Courtesy of Tobias Kieser, John Innes Centre, UK.

If you took antibiotics this winter to shift a troublesome sore throat, it's likely that they were produced by a relative of Streptomyces coelicolor — a soil-dwelling bacterium with an unusual talent for breaking down complex substances. Now, a team of UK and Taiwanese researchers report in Nature the sequencing of the genome of S. coelicolor A3(2), providing a first glimpse of the wealth of genes that underlie this bacterium's complex lifestyle and environmental adaptability. Importantly, this team have discovered previously unreported metabolic enzymes that could be put to good use to engineer new and much-needed antimicrobials.

The first surprise to emerge from S. coelicolor's genome is the number of genes present on its linear chromosome — 7,825 — nearly double the number of genes found in the related bacterium, Mycobacterium tuberculosis. This large number of genes is predominantly due to the presence of large protein families, as well as many new ones, which appear to be mostly involved in the regulation, transport and degradation of extracellular nutrients.
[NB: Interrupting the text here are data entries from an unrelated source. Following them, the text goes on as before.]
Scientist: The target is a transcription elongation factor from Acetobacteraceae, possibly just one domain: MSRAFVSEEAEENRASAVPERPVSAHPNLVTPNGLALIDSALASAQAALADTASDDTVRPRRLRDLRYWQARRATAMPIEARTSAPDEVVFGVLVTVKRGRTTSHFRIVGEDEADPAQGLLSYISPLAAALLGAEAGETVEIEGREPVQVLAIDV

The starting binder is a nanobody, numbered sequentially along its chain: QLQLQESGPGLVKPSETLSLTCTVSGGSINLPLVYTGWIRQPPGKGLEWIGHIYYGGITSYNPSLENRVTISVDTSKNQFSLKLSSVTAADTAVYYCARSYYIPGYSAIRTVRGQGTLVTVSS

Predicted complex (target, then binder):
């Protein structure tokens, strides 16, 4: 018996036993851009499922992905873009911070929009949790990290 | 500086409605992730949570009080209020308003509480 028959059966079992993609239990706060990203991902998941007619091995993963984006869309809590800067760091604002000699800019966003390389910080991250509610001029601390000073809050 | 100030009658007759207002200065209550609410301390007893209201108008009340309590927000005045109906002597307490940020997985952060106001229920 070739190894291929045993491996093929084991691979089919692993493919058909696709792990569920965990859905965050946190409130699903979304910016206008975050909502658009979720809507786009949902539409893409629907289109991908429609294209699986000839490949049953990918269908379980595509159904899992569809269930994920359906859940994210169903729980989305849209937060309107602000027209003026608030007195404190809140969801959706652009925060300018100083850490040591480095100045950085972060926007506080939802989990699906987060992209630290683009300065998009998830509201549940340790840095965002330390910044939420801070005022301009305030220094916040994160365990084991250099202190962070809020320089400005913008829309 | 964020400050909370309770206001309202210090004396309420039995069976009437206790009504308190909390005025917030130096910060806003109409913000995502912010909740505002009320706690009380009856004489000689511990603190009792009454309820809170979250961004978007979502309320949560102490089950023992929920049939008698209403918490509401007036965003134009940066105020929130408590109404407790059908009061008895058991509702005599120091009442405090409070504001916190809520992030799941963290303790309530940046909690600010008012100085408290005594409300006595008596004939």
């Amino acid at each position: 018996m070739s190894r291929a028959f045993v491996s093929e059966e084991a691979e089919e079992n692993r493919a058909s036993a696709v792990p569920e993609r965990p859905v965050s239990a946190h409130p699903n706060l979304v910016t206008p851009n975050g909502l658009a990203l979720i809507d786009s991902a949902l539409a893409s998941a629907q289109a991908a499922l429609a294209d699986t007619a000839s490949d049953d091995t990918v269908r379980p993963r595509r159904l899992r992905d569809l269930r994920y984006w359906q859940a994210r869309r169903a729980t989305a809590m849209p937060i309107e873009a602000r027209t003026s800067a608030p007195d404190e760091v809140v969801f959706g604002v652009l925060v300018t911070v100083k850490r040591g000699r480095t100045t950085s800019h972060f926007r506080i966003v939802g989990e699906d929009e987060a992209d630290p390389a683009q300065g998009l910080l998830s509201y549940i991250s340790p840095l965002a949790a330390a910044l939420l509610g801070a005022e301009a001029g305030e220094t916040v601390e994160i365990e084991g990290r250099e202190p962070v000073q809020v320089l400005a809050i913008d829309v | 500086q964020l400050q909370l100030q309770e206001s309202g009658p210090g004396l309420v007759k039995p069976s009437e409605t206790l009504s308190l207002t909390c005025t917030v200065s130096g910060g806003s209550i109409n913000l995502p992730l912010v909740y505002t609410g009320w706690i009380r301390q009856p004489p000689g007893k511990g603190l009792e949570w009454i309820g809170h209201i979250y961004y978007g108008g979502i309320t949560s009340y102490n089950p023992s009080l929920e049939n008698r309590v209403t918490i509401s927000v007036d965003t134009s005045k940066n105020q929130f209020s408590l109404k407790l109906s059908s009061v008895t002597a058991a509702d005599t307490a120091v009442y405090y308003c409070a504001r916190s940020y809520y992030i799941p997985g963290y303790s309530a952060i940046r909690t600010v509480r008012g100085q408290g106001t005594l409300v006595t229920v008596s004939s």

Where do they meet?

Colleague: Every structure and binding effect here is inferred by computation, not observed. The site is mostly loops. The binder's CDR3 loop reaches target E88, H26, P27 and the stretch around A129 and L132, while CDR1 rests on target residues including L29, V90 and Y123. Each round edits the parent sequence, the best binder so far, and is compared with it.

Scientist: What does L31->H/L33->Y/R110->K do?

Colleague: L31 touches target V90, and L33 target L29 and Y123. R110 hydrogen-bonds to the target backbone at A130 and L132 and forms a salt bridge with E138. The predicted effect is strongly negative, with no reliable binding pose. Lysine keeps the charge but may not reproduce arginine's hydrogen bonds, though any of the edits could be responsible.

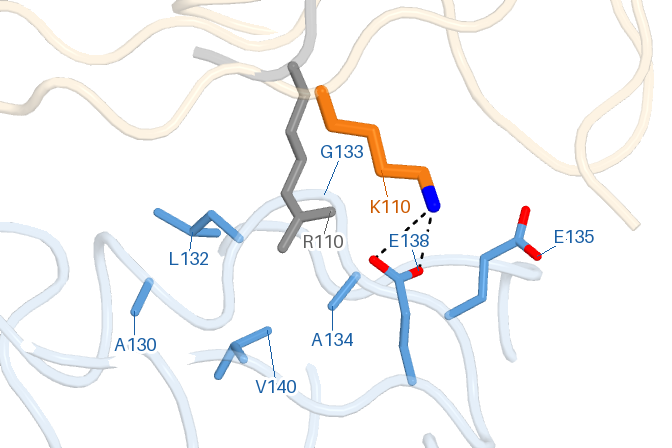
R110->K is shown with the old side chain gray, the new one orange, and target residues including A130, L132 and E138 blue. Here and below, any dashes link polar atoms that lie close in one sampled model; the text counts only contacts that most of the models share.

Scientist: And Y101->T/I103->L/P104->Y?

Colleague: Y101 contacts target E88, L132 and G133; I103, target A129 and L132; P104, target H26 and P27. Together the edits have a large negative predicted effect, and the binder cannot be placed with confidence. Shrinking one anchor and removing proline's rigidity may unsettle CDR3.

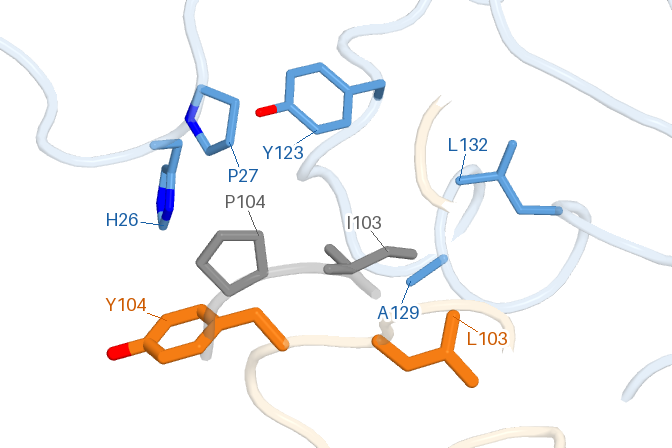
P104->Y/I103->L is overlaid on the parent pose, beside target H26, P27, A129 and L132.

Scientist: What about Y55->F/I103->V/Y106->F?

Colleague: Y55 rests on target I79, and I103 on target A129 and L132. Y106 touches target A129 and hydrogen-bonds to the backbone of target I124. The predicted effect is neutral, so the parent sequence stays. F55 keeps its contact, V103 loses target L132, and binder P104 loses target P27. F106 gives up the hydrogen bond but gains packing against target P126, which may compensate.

And the surprises don't stop there, as S. coelicolor also has an unprecedented number of regulatory genes — mostly required to respond to stress and environmental stimuli — and 20 chromosomal gene clusters that encode enzymes predicted to function in secondary metabolism.
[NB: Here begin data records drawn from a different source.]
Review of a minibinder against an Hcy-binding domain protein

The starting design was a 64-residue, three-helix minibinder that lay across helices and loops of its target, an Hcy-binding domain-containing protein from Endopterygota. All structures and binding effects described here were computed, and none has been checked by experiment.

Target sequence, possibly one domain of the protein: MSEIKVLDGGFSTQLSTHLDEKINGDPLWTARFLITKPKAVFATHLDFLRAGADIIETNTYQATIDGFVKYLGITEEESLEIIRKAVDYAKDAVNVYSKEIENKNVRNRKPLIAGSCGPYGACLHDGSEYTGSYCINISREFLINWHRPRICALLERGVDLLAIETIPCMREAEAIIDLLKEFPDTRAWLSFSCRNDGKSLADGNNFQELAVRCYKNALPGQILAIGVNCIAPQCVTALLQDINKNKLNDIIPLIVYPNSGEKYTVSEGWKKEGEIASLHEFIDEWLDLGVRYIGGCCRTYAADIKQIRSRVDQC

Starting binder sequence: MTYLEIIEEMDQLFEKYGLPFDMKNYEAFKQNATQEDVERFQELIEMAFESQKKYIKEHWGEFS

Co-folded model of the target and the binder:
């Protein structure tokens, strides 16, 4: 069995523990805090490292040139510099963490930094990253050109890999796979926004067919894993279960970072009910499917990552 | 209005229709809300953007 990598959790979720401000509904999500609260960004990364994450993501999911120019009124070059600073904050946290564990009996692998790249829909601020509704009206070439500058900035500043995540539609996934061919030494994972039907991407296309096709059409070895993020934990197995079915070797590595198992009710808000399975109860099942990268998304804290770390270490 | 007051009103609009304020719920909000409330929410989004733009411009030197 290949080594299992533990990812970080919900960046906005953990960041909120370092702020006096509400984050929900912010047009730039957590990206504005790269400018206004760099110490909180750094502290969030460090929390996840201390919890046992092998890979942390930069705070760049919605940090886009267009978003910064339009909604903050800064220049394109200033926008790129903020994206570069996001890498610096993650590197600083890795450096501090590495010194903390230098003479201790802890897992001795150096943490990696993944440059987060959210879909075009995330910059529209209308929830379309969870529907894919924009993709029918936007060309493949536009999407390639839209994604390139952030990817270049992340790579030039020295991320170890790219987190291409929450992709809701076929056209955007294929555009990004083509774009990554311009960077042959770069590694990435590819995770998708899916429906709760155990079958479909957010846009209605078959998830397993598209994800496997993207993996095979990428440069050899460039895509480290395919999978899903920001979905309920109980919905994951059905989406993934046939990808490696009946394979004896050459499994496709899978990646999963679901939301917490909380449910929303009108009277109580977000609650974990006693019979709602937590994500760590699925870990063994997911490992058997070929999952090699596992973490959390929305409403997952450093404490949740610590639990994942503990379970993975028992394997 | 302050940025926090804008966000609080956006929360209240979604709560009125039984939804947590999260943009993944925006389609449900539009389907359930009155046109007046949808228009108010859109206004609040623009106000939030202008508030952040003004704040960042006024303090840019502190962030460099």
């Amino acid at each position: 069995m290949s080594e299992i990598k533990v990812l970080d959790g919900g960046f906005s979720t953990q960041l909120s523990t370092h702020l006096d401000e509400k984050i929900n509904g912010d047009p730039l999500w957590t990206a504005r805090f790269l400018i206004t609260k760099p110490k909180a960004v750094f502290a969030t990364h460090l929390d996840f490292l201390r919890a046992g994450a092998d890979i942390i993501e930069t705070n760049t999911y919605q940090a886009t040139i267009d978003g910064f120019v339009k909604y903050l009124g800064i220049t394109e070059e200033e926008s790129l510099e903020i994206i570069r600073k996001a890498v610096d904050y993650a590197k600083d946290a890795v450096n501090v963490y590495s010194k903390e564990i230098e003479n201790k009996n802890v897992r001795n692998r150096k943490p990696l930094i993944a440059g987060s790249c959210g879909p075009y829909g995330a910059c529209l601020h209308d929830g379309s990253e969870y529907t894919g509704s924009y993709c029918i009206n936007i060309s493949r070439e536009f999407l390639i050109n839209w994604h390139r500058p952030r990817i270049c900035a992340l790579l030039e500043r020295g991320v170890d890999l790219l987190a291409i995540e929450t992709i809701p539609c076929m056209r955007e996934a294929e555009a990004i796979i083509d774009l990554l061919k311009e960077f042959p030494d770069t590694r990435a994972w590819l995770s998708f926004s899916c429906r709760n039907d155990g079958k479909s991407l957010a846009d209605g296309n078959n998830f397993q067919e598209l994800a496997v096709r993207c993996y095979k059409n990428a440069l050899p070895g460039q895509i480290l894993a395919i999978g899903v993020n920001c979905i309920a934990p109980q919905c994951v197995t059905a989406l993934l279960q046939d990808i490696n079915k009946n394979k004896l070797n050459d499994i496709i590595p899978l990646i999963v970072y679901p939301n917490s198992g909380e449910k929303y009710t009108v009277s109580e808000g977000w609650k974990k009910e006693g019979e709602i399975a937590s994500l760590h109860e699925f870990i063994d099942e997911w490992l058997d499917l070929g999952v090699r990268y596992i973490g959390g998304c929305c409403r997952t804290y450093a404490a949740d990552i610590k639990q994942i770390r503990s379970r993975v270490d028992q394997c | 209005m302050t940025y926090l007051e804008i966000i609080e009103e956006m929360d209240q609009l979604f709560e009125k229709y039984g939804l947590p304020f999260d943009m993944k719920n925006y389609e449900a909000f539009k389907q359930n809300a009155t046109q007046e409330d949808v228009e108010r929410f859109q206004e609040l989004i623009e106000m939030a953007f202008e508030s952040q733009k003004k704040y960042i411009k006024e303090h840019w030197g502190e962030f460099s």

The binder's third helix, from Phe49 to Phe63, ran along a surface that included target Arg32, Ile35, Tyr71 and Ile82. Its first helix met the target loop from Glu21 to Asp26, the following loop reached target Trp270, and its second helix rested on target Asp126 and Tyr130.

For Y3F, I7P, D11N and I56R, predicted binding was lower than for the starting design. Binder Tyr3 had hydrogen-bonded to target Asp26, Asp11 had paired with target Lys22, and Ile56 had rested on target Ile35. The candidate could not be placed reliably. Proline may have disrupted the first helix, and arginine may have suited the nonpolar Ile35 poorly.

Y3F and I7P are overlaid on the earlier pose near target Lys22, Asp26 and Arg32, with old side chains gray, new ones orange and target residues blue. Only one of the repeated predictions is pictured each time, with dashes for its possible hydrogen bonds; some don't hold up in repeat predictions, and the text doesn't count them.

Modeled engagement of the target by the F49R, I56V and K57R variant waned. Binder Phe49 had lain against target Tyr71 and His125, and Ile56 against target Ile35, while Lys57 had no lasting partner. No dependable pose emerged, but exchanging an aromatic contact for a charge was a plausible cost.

Although genes are distributed evenly over the S. coelicolor chromosome, a biphasic structure emerges when they are categorized according to their predicted functions — essential genes (such as those involved in cell division, transcription and translation) cluster in a central core, whereas 'contingency' genes, those with non-essential functions, are located on the chromosome's arms. The reason for this structure became clear when the authors compared S. coelicolor's genome with that of two other actinomycetes, M. tuberculosis and Corynebacterium diphtheriae. The core of S. coelicolor's genome is highly conserved with the genomes of these two pathogens, indicating their evolution from a common ancestor. However, the arms of S. coelicolor are not conserved and appear to be remarkably tolerant to genome rearrangements and insertions — the authors found evidence that 14 regions have recently been introduced to the genome by lateral transfer, adding to the bacterium's repertoire of metabolic enzymes.

Given this bacterium's medical importance — its close relatives produce two-thirds of all naturally derived antibiotics and many other pharmaceuticals, including anti-tumour agents and immunosuppressants — its genome is a tremendously important resource. Once the biological secrets of the newly discovered metabolic enzymes have been broken down, they can be used to engineer metabolic pathways to produce new therapeutic compounds.